• [What is expected] Only the lines from the beginning of the data through the one with "Q: In the binder's" belong in the answer, each retyped exactly, with pictures left out.

(Input records begins)

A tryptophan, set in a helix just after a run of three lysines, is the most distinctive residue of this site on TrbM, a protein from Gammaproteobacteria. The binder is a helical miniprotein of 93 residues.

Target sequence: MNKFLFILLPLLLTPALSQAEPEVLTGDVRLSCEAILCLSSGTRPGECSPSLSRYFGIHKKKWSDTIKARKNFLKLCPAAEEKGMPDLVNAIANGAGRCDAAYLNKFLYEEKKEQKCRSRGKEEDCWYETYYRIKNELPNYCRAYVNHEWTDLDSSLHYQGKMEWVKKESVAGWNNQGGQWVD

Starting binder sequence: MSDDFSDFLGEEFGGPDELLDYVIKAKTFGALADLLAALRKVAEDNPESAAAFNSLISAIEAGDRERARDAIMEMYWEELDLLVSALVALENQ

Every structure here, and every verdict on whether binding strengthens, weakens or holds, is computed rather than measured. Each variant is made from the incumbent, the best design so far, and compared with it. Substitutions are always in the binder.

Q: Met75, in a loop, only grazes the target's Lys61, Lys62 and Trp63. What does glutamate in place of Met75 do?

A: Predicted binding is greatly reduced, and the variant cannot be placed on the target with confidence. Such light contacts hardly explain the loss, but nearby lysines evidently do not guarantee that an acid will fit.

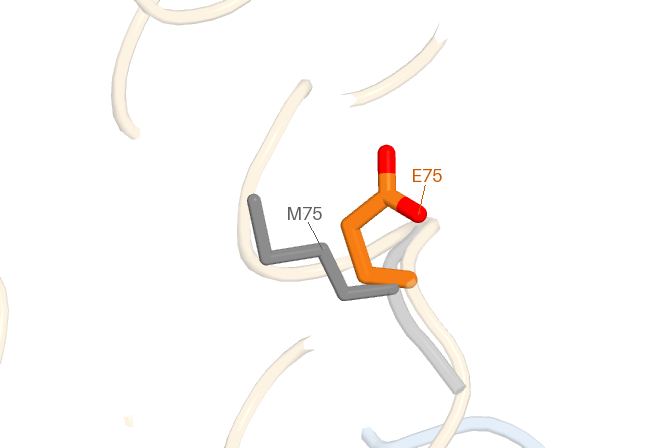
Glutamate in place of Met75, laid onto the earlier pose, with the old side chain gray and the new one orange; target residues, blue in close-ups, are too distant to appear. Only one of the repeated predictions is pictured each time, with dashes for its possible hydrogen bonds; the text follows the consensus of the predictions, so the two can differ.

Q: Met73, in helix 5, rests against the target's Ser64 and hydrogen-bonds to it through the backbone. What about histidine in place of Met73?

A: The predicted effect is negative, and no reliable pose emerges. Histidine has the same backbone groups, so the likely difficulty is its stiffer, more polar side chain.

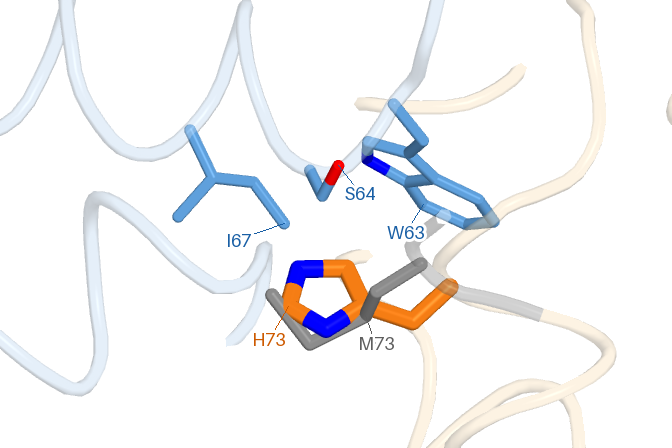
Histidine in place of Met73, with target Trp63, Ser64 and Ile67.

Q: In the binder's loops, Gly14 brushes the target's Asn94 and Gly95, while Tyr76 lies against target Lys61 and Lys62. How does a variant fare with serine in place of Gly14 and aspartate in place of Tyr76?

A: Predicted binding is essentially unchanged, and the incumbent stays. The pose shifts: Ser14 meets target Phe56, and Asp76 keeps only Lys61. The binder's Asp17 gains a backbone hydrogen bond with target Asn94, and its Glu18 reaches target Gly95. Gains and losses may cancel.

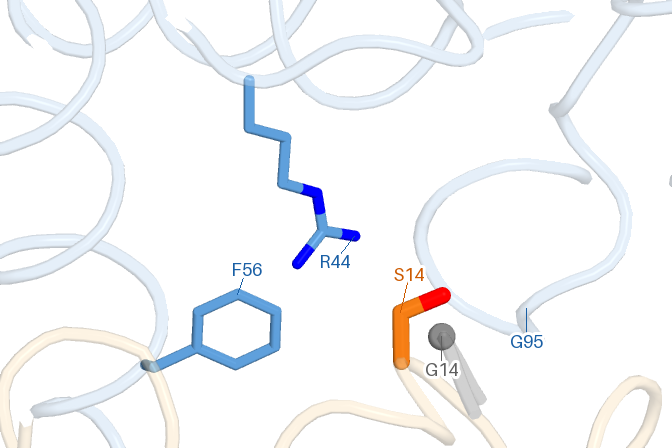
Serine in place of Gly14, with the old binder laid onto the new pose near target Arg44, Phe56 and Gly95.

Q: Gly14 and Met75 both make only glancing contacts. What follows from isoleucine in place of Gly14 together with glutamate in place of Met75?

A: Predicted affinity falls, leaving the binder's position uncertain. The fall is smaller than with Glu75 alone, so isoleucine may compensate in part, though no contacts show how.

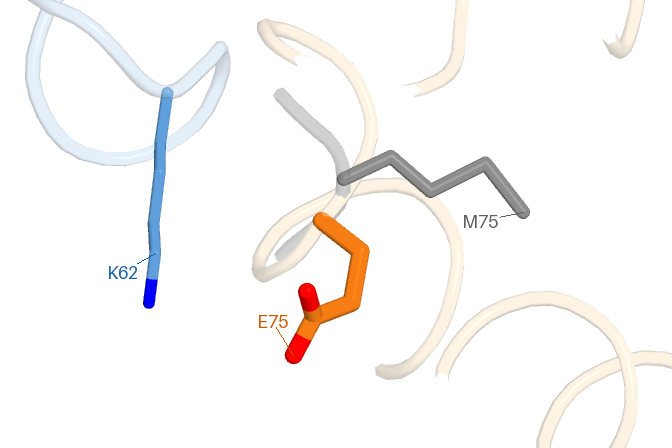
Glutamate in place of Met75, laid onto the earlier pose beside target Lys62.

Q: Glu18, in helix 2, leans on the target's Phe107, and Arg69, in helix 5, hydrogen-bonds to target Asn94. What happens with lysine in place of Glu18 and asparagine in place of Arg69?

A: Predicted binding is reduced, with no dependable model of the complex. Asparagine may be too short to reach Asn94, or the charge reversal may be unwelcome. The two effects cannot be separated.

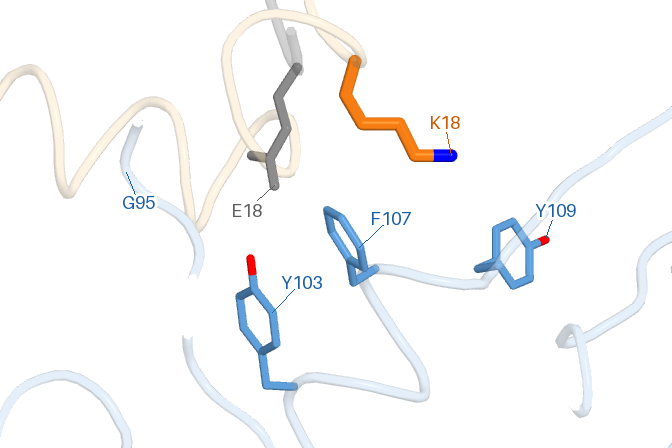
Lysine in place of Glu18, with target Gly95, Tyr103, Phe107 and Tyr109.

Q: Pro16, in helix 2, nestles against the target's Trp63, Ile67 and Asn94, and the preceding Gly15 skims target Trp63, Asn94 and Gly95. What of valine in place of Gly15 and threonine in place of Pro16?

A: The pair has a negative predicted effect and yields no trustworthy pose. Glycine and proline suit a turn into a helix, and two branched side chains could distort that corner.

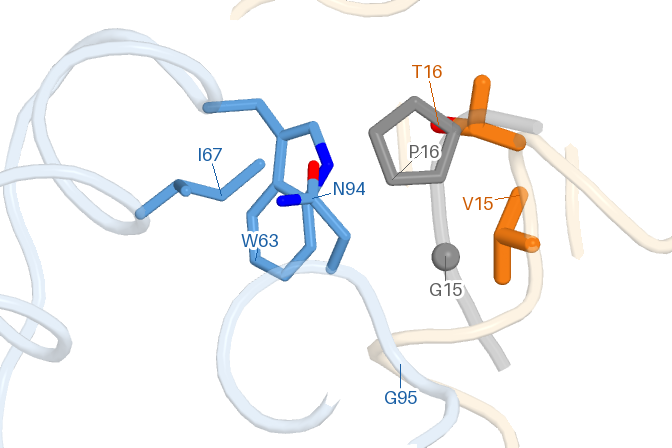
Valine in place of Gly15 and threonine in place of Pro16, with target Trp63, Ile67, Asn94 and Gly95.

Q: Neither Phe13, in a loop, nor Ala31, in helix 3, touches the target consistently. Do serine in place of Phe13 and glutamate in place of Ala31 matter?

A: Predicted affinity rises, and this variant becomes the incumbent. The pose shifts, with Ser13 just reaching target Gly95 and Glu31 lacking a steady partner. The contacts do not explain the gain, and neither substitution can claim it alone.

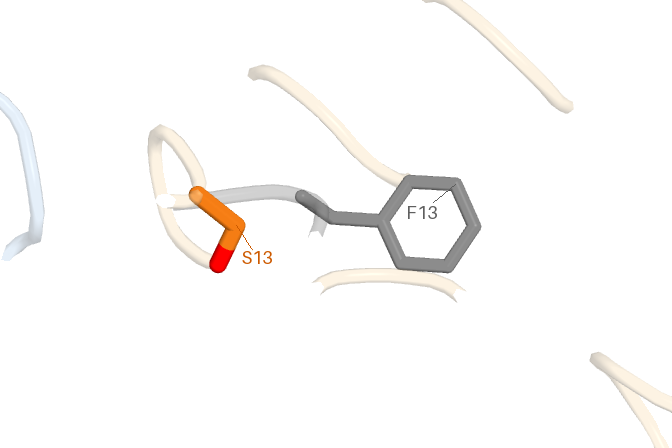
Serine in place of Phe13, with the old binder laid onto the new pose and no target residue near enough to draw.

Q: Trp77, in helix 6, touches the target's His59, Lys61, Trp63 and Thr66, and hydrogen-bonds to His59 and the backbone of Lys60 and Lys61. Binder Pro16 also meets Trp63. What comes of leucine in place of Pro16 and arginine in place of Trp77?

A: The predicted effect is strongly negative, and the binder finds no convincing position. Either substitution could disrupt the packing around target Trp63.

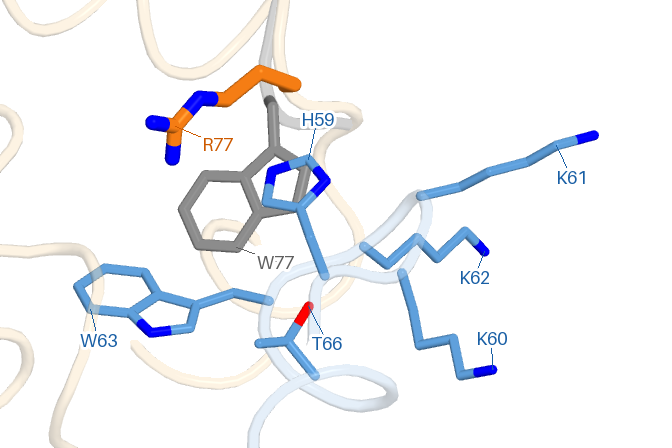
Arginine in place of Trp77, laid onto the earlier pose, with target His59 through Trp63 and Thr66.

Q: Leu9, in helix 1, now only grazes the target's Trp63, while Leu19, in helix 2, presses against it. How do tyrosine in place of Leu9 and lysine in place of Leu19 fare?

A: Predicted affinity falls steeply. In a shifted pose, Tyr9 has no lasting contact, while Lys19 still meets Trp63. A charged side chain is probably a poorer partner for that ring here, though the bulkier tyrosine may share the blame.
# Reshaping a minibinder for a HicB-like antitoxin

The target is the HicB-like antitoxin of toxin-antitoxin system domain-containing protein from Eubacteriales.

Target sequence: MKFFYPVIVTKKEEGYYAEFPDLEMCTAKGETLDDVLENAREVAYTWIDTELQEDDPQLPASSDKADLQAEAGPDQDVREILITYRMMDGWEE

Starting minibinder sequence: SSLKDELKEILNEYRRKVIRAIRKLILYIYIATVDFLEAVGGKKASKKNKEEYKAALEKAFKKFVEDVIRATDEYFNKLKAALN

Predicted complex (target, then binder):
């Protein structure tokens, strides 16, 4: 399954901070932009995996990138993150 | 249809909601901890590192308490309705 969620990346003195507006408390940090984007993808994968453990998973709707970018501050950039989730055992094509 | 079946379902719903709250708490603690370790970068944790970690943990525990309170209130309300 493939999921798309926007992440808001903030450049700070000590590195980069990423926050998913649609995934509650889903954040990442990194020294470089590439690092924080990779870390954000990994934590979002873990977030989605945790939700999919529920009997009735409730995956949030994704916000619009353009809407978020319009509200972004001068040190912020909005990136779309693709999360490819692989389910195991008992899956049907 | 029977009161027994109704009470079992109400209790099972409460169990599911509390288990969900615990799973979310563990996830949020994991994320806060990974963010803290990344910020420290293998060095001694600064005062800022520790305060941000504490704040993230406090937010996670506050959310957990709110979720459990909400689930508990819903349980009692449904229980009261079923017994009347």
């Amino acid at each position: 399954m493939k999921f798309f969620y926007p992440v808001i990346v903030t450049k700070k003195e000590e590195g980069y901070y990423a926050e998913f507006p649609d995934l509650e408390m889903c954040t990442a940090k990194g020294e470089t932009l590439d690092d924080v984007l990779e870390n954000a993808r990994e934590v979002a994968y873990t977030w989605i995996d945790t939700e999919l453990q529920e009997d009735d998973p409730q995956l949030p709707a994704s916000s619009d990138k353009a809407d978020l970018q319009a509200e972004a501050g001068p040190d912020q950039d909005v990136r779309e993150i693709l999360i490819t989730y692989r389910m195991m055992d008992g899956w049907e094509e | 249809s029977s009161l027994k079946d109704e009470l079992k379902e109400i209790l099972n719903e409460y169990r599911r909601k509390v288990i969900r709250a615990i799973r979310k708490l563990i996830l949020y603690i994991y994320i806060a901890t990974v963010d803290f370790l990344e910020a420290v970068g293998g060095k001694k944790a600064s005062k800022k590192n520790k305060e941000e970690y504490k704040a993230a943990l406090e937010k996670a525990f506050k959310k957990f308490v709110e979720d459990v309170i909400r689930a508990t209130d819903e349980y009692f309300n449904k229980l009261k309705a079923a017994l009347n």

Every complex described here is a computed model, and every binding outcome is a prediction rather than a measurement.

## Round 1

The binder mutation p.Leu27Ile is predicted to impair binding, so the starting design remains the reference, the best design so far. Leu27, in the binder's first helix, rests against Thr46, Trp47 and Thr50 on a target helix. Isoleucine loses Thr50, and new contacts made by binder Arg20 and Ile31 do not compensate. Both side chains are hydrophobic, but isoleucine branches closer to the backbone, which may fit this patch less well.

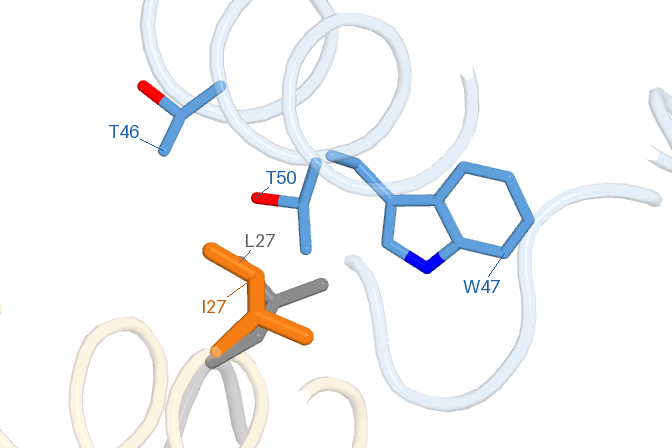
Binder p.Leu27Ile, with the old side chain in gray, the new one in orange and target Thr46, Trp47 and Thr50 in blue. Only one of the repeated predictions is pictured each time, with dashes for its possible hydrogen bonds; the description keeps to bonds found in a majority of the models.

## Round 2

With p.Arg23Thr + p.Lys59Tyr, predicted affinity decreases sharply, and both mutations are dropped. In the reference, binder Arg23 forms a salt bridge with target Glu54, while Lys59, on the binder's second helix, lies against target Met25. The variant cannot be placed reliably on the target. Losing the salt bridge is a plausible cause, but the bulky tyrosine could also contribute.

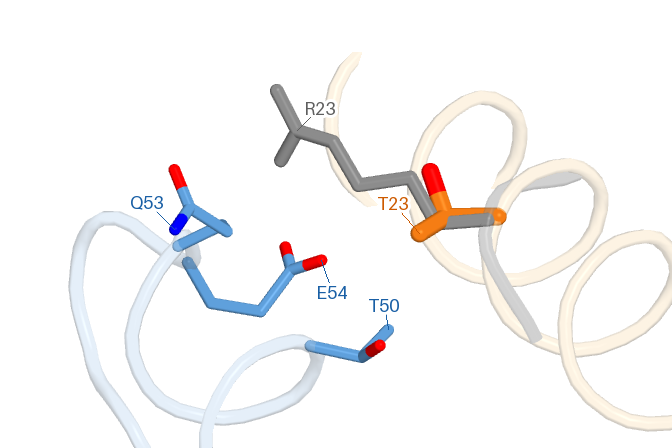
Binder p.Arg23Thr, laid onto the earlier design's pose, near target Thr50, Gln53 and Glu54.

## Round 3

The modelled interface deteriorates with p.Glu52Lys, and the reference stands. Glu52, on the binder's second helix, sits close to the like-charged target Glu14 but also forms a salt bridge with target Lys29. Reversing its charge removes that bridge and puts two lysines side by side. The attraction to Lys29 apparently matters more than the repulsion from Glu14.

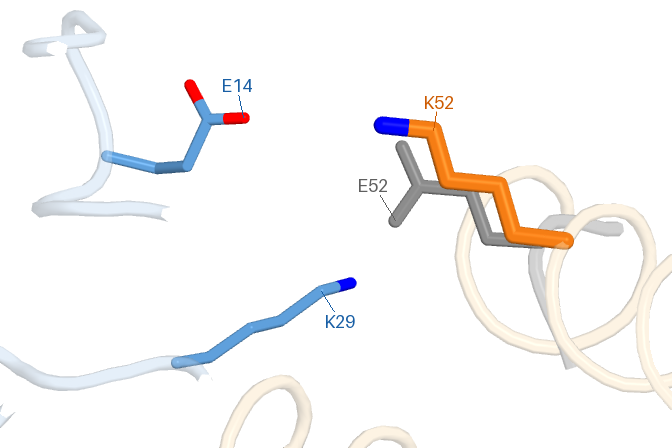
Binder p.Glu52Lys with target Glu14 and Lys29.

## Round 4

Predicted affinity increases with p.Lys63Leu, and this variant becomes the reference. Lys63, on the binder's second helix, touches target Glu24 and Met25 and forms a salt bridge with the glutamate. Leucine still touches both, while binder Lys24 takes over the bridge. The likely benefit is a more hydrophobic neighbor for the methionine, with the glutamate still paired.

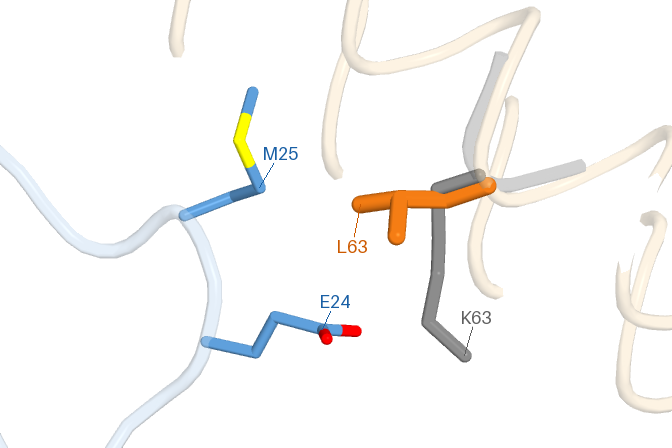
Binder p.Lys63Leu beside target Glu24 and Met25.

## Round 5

(Input records ends)

• [Answer below]
A tryptophan, set in a helix just after a run of three lysines, is the most distinctive residue of this site on TrbM, a protein from Gammaproteobacteria. The binder is a helical miniprotein of 93 residues.

Target sequence: MNKFLFILLPLLLTPALSQAEPEVLTGDVRLSCEAILCLSSGTRPGECSPSLSRYFGIHKKKWSDTIKARKNFLKLCPAAEEKGMPDLVNAIANGAGRCDAAYLNKFLYEEKKEQKCRSRGKEEDCWYETYYRIKNELPNYCRAYVNHEWTDLDSSLHYQGKMEWVKKESVAGWNNQGGQWVD

Starting binder sequence: MSDDFSDFLGEEFGGPDELLDYVIKAKTFGALADLLAALRKVAEDNPESAAAFNSLISAIEAGDRERARDAIMEMYWEELDLLVSALVALENQ

Every structure here, and every verdict on whether binding strengthens, weakens or holds, is computed rather than measured. Each variant is made from the incumbent, the best design so far, and compared with it. Substitutions are always in the binder.

Q: Met75, in a loop, only grazes the target's Lys61, Lys62 and Trp63. What does glutamate in place of Met75 do?

A: Predicted binding is greatly reduced, and the variant cannot be placed on the target with confidence. Such light contacts hardly explain the loss, but nearby lysines evidently do not guarantee that an acid will fit.

Glutamate in place of Met75, laid onto the earlier pose, with the old side chain gray and the new one orange; target residues, blue in close-ups, are too distant to appear. Only one of the repeated predictions is pictured each time, with dashes for its possible hydrogen bonds; the text follows the consensus of the predictions, so the two can differ.

Q: Met73, in helix 5, rests against the target's Ser64 and hydrogen-bonds to it through the backbone. What about histidine in place of Met73?

A: The predicted effect is negative, and no reliable pose emerges. Histidine has the same backbone groups, so the likely difficulty is its stiffer, more polar side chain.

Histidine in place of Met73, with target Trp63, Ser64 and Ile67.

Q: In the binder's loops, Gly14 brushes the target's Asn94 and Gly95, while Tyr76 lies against target Lys61 and Lys62. How does a variant fare with serine in place of Gly14 and aspartate in place of Tyr76?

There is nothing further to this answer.